India’s National Crime Records Bureau, a government agency that collects and analyses crime data, doesn’t keep records on targeted violence against communities. It said the average number of annual riots with communal origins had fallen about 9% between 2014 and 2022 as compared to the previous nine years, when the Congress party ran India.

But independent experts, opens new tab at the Center for the Study of Organized Hate, a Washington-based think-tank, have documented a significant increase in anti-Muslim hate speech, from 255 incidents in first half of 2023 to 413 in the second half of 2023. BJP politicians and affiliate groups were key to the trend, the think-tank said.

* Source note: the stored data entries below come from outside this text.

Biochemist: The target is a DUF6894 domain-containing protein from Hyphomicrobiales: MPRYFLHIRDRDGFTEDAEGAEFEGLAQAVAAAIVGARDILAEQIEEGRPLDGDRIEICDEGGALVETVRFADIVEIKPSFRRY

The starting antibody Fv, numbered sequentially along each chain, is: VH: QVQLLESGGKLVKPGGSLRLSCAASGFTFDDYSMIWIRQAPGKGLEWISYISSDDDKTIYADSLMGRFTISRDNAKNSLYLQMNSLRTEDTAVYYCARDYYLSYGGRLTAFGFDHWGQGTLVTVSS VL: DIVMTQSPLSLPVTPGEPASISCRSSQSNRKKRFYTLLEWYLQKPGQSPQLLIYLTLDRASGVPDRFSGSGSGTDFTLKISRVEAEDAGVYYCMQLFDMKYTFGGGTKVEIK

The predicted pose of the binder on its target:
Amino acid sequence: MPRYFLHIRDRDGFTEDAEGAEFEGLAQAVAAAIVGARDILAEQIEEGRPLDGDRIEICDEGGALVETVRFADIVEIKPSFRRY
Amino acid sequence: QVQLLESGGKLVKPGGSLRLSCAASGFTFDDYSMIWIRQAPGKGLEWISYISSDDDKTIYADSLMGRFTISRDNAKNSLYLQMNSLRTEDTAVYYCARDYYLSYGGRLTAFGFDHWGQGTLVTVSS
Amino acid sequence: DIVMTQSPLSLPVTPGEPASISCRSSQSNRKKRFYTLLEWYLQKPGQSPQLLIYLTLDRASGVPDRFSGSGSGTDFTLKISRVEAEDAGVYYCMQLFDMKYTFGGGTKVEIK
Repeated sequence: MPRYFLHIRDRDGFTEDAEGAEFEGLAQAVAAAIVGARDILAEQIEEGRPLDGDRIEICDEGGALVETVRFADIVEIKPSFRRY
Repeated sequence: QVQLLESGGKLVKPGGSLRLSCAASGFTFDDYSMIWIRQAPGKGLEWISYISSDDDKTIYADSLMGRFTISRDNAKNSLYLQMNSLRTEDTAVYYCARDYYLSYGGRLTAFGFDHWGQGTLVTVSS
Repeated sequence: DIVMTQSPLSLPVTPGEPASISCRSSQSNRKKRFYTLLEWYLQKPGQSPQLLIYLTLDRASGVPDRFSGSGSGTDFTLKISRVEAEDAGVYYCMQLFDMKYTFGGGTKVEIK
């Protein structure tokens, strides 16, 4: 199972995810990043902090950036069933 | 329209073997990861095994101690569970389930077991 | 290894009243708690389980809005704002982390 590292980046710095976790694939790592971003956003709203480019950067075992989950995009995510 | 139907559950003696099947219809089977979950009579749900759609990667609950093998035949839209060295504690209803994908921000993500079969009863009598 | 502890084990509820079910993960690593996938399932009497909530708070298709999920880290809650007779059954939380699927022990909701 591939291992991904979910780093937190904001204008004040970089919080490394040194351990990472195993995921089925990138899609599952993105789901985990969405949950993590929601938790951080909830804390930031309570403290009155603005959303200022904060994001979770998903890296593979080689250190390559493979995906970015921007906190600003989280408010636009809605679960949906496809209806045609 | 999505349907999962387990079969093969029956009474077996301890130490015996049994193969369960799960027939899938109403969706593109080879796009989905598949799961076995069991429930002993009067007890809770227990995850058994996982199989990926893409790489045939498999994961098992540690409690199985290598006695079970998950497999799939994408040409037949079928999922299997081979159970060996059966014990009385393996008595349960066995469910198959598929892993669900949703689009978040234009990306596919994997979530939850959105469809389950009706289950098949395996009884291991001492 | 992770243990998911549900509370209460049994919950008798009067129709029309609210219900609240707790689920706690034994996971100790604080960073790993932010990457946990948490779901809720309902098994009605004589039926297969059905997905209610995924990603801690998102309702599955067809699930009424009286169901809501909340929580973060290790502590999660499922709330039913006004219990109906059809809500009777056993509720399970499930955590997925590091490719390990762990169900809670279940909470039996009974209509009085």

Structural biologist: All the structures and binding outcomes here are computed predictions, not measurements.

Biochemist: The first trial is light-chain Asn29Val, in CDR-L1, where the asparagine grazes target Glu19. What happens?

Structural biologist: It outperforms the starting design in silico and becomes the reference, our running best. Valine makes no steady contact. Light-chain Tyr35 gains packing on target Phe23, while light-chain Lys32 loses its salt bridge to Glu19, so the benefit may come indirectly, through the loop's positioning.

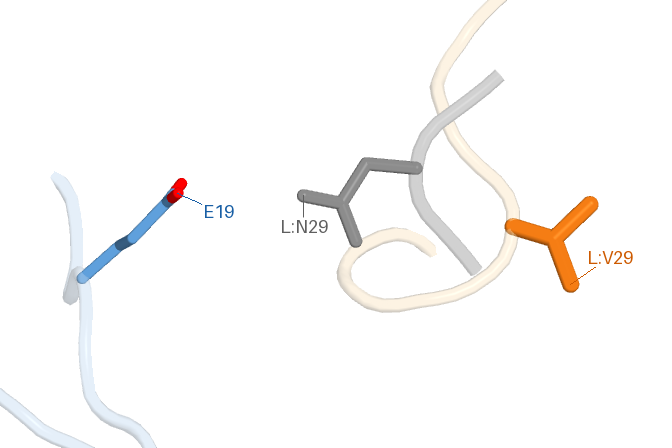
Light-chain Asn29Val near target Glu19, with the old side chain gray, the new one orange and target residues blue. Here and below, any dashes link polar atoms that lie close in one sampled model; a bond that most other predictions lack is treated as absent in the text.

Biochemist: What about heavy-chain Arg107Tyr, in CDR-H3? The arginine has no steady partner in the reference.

Reuters has previously reported about how right-wing “cow vigilantes,” some of whom have ties to the BJP, have led lynch mobs against Muslims.

Modi, while campaigning in April for a third term as premier, attacked Muslims as “infiltrators” who had “more children,” implying they were a threat to India’s Hindu majority.

The BJP’s Siddiqui added that Modi was referring to undocumented immigrants like Rohingya Muslims whom he alleged “are living in India and are also weakening India.”

When previously asked about alleged anti-Muslim bias, the BJP government has said it does not discriminate and that many of its anti-poverty programs have benefited Muslims, who are among the poorest groups in India.

The BJP could only form a fragile coalition government after national election results were announced in June. In the immediate aftermath, at least eight anti-Muslim lynching incidents were reported, the non-governmental Association for Protection of Civil Rights said on July 5.